Think about it: do you honestly believe that if the threat from China disappeared tomorrow, that Taiwan would (after perhaps a small domestic scuffle) want to continue to claim to be "the real China" and keep those parts of the constitution as-is? You know it wouldn't.
"But Taiwan has agreed that it's a part of China as it accepted the Republic of China system!"
If you want to make this argument, please provide references as to when exactly the Taiwanese people were asked if they'd like to host the Republic of China. Chiang Kai-shek made his appeal at Cairo, not to Taiwan. Then, he showed up and didn't exactly ask if his government was welcome. It's true that at the time many Taiwanese did welcome the KMT. It's hard to know how many of the celebrants were sincere and how many were made to go wave a flag, but we can safely assume that there were some of each. Then, the KMT did a horrible job and the people quite rightly protested this. Sure, after decades of brutality and mass murder and forced cultural and linguistic imperialism towards "Chineseness", Taiwan finally forced the KMT to accept democratization and had Lee Teng-hui as a helping hand in the establishment -- eventually, anyway.
But while Taiwan got democracy, the people have never gotten the chance to decide whether they wanted to keep the Republic of China structure under which that democracy exists. What's more, every major decision made regarding Taiwan's status was made when the dictatorship was still in place. Leaving the UN and other reactions to the loss of formal recognition, refusing to participate in the Olympics as Taiwan, even the meetings in 1992 that did not lead to a consensus were all done by a dictatorship from China ruling the country under Martial Law while incarcerating, disappearing or executing anyone who objected.

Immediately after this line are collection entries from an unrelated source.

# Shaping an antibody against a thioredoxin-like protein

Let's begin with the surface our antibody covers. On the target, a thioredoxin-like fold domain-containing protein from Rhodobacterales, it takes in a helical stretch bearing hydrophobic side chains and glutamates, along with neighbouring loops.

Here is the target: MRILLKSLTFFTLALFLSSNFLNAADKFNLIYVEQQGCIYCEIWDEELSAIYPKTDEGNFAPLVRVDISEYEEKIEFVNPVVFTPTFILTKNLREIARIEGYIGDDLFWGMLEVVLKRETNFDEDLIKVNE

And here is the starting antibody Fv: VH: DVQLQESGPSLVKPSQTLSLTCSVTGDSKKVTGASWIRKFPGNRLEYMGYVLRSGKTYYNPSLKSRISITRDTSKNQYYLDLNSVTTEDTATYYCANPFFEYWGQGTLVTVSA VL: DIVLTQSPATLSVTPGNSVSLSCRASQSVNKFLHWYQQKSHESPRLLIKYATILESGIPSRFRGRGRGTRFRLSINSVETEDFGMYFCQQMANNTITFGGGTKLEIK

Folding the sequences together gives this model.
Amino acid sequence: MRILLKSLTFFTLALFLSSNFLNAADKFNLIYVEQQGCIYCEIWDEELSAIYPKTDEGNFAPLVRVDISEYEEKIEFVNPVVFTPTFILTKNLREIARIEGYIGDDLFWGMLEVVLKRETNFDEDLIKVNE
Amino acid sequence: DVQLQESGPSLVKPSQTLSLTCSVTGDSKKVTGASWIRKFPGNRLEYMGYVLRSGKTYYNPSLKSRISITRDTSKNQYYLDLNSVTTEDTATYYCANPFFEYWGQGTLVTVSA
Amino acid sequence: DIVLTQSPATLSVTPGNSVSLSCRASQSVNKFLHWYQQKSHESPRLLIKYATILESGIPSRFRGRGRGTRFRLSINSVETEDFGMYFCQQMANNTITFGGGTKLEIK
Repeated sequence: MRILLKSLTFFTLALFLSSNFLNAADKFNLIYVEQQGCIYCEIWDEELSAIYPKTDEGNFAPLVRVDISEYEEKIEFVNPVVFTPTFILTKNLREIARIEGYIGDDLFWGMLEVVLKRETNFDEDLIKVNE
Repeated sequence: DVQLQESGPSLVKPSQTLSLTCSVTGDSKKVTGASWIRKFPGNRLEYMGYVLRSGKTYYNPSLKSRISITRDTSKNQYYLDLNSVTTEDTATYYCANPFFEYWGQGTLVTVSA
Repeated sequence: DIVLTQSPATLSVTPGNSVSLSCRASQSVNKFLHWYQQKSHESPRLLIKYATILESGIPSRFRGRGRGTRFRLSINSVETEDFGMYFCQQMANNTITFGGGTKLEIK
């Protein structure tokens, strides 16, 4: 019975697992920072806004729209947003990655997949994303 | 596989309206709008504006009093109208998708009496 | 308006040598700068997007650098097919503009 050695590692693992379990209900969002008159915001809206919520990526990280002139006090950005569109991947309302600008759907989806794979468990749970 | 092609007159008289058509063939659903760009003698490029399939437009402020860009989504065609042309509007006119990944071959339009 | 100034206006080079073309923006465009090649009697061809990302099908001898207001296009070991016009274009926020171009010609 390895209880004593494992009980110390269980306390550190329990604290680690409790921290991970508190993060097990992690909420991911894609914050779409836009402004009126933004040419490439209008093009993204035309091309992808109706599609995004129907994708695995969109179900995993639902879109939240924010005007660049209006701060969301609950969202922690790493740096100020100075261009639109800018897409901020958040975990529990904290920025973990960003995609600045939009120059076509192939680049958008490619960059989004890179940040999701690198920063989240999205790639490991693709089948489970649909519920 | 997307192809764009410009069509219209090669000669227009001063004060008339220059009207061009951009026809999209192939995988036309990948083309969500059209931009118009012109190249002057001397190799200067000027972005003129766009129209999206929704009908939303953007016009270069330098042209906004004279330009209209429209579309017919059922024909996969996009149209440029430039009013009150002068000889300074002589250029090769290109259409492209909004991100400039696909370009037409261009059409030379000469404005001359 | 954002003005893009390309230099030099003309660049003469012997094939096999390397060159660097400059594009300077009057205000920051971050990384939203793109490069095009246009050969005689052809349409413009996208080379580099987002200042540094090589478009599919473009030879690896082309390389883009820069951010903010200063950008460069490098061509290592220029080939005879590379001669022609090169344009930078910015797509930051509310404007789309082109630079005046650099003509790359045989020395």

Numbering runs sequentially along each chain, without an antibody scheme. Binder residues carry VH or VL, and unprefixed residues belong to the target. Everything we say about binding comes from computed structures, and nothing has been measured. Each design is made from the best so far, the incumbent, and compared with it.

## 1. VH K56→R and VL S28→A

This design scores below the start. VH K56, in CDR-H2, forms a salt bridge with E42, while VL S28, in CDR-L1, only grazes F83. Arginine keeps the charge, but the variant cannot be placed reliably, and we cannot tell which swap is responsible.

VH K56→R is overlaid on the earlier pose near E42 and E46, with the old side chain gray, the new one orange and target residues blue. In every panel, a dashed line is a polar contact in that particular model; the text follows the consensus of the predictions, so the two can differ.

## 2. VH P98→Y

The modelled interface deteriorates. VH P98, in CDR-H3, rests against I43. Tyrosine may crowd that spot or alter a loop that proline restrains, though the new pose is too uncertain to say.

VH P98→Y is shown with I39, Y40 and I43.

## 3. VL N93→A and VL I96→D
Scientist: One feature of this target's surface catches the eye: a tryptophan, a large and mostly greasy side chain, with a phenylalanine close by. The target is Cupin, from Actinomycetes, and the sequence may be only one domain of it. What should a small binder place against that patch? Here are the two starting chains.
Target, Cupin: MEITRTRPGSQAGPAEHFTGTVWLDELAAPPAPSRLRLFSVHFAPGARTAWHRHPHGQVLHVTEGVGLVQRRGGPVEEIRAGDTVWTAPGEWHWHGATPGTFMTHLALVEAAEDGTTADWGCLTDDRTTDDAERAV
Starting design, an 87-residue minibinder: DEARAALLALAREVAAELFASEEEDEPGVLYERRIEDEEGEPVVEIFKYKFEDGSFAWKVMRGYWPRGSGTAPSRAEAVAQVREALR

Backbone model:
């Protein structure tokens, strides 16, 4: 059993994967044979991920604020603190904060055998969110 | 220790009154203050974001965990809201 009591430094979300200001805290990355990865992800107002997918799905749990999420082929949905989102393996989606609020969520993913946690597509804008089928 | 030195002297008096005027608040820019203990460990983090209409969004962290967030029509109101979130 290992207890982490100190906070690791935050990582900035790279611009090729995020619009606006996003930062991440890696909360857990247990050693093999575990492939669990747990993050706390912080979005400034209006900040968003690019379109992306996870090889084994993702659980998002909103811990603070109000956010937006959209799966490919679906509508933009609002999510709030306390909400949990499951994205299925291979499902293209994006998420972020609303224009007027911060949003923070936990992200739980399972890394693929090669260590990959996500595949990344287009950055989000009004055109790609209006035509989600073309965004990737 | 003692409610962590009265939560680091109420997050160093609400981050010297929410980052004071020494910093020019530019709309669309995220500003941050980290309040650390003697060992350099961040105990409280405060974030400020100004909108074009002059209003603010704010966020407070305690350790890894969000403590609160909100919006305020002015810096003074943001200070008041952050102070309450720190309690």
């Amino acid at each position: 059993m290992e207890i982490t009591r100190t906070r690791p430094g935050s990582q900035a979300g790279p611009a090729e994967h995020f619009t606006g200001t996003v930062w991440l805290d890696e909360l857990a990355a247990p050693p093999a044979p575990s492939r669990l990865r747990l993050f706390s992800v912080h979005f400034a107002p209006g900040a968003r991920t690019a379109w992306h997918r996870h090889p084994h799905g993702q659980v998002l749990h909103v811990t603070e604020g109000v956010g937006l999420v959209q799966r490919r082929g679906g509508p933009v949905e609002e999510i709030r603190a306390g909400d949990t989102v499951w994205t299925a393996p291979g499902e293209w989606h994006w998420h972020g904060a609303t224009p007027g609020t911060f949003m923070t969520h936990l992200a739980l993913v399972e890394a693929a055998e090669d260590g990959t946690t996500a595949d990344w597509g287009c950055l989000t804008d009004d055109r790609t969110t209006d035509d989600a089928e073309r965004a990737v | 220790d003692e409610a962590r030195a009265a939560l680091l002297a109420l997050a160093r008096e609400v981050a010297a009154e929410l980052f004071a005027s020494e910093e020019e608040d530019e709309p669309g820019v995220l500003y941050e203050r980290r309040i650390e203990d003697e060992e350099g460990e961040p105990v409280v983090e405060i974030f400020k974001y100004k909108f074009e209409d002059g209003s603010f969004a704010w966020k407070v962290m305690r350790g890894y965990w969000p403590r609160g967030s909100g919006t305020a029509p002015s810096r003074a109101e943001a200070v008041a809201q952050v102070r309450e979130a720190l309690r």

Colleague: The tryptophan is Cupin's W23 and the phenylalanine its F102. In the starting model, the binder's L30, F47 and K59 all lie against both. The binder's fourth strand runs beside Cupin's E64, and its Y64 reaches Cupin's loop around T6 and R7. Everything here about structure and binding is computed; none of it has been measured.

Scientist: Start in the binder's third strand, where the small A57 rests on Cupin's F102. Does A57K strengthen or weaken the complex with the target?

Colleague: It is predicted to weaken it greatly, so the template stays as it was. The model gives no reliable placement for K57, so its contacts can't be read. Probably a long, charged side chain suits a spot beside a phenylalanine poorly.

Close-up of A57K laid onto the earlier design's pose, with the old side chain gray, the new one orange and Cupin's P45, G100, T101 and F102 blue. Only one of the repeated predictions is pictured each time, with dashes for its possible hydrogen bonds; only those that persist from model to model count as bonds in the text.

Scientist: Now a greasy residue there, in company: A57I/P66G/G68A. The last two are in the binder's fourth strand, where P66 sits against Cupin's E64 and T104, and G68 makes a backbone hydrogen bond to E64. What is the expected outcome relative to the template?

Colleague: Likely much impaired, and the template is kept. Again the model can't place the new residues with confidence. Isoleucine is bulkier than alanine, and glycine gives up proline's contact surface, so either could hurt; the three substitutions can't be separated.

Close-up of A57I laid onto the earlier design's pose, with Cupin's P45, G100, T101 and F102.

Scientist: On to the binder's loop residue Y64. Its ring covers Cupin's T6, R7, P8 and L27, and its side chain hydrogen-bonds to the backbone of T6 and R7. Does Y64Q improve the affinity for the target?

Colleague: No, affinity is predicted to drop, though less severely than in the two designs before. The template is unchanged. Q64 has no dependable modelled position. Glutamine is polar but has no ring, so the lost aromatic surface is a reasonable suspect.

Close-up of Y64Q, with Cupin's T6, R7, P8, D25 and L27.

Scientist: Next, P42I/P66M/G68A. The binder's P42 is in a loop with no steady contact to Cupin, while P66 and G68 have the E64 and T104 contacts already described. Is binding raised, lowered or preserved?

If you think any of this was a "choice" of the Taiwanese people when it was done long before they were allowed to vote for their national leaders, read a book.
Even now, when you see people wavering on Taiwan/China issues, it's almost always due to the threat of war. If you want to know what people really think, ask them what they'd prefer if they could have it without China dropping bombs on them.
Quick update: I quite liked this comment on Twitter:
2/5 These two may coexist alongside each other without conflict. This is the case in modern democratic constitutional monarchies: the head of state has roles that may by symbolic, administrative and to a limited extent political.
— Franta Prkno (@PrknoF) September 2, 2021
The whole thread is worth reading, but this is the point I wanted to include. It makes sense: the Queen of England exists for symbolic/historical reasons, and it would be a problem if she actually tried to run the government. Everybody knows this.
But imagine if there was a large, hostile country just off the coast of England who insisted that England pretend the Queen of England was the true head of government -- not some symbolic relic -- rather than the Prime Minister and Parliament, and failing to keep up the pretense would be grounds for invasion. And there was a small but vocal minority of English people who actually believed it, enough that supporters of this country threatening England could point to them and say it's actually all England's fault even when most people know the whole thing is a farce.
Weird, right?
Well, that's pretty much the position that Taiwan is in vis-a-vis the ROC and China.